Acceptance of the prosthesis by the amputee's social milieu
Healthy people in Slovenia react to different types of prostheses in much the same way (Fig. 1). This may result from the fact that among functional prostheses there are twice as many prostheses with a hand as a hook, so they do not differ greatly in appearance from cosmetic prostheses, A high percentage (169 or 77.2%) of the respondents report positive reactions from the population at large to the prosthesis. This percentage is much higher than the percentage of the amputee's expectations (126 or 53.8%).
Fulfilment of the amputee's expectations
It is interesting to note that no significant differences exist in the fulfilment of the amputee's expectations between cosmetic and functional prostheses (Fig. 2). A surprisingly high percentage of cosmetic prostheses have met expectations, from which it may be concluded that a large number of amputees are very sensitive about their cosmetic appearance. This is confirmed by the high percentage of cosmetic prostheses which are provided in Slovenia and by functional prostheses for the hand being fitted twice as often as the hook.
The fulfilment of expectations is not affected by the time lapse since amputation to the first fitting of a cosmetic or functional prosthesis.
The fulfilment of the amputee's expectations is significantly related to the number of hours per day during which they use a functional prosthesis (p<0.001) (Table 12).
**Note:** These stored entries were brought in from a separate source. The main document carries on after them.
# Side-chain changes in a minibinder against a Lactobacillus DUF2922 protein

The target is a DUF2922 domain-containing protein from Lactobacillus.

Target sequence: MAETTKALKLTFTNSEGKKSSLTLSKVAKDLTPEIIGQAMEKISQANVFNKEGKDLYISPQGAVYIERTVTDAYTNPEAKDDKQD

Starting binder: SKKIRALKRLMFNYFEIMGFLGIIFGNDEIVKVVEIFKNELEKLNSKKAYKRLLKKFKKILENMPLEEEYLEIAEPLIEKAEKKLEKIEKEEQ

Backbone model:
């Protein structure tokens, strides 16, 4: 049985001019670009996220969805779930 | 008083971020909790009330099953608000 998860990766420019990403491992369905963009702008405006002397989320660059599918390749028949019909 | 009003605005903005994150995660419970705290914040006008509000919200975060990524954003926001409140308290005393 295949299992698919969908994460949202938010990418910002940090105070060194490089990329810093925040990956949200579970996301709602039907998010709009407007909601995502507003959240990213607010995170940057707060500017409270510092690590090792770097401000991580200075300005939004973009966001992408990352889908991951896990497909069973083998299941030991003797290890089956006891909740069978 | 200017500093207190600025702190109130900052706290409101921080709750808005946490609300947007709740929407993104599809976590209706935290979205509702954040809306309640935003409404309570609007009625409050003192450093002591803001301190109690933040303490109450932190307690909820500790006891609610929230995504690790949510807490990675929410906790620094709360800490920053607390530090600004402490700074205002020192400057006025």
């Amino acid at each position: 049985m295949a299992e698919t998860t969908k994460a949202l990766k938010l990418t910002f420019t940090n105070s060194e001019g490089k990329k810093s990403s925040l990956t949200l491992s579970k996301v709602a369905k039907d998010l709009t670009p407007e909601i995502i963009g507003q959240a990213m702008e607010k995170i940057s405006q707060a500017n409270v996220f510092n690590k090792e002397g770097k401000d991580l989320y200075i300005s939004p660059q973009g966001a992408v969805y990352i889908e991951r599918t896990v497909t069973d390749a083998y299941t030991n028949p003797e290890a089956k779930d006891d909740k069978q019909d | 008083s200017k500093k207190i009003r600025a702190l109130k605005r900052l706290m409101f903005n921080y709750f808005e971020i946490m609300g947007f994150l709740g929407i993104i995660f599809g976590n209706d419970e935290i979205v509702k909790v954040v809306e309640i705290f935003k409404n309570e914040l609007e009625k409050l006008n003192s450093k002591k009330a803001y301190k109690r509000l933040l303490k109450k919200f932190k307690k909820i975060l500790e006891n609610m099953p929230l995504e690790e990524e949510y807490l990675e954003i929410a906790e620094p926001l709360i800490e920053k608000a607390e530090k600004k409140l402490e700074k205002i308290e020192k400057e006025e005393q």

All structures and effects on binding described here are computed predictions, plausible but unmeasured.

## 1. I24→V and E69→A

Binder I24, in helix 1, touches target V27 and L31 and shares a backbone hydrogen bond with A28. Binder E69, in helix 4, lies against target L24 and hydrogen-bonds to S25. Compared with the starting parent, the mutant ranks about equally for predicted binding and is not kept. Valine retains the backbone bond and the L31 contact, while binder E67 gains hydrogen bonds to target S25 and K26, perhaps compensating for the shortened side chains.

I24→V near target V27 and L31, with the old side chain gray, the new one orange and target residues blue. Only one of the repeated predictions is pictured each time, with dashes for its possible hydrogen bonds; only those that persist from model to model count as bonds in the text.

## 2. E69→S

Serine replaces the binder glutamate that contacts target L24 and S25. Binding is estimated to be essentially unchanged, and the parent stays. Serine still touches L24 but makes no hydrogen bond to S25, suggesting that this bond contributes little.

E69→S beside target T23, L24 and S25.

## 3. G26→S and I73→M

The persons stating that the functional prosthesis has met their expectations use it longest during the day, whereas those disappointed with the prosthesis use it the least hours in a day.
Cosmetic prostheses are worn most by persons according to whom the prosthesis has met their expectations to a limited extent. They are worn least by persons with whom the prostheses has failed to fulfil any of their expectations (Table 13).
The fulfilment of the amputee's expectations is not significantly related to either the age at amputation or the current age.
The majority of persons with a cosmetic prosthesis stated that it had not met their expectations as it was merely cosmetic and unsuitable for work. Secondly the view was expressed that it is aesthetically deficient. The fact that the prosthesis is not applicable at work, being more of an encumbrance than aid, is another reason for non-use.
Surprisingly enough, a third of the respondents were of the opinion that a functional prosthesis, too, is just a cosmetic aid. The reason underlying this belief may be that these amputees were not included in a suitable rehabilitation programme. Another third of the respondents, fitted with a functional prosthesis, stated that the prostheses were poorly made, not strong enough, and unreliable. These are further reasons for unsuccessful prosthetic use.
In the last few years, an obvious improvement in the general attitude to prosthetic use can be observed in Slovenia, though the use of upper limb prostheses is far from satisfactory.
In Slovenia, the use of upper limb prostheses is related to factors which are not under human control (level of amputation, loss of the dominant hand, age at amputation) and also factors that can and must be controlled. Two most outstanding of these are:
- time from amputation to the first prosthetic fitting
- type of prosthesis.
Another area open to external control is a suitable rehabilitation programme. Its influence upon the use of functional prostheses however has not been confirmed by this study.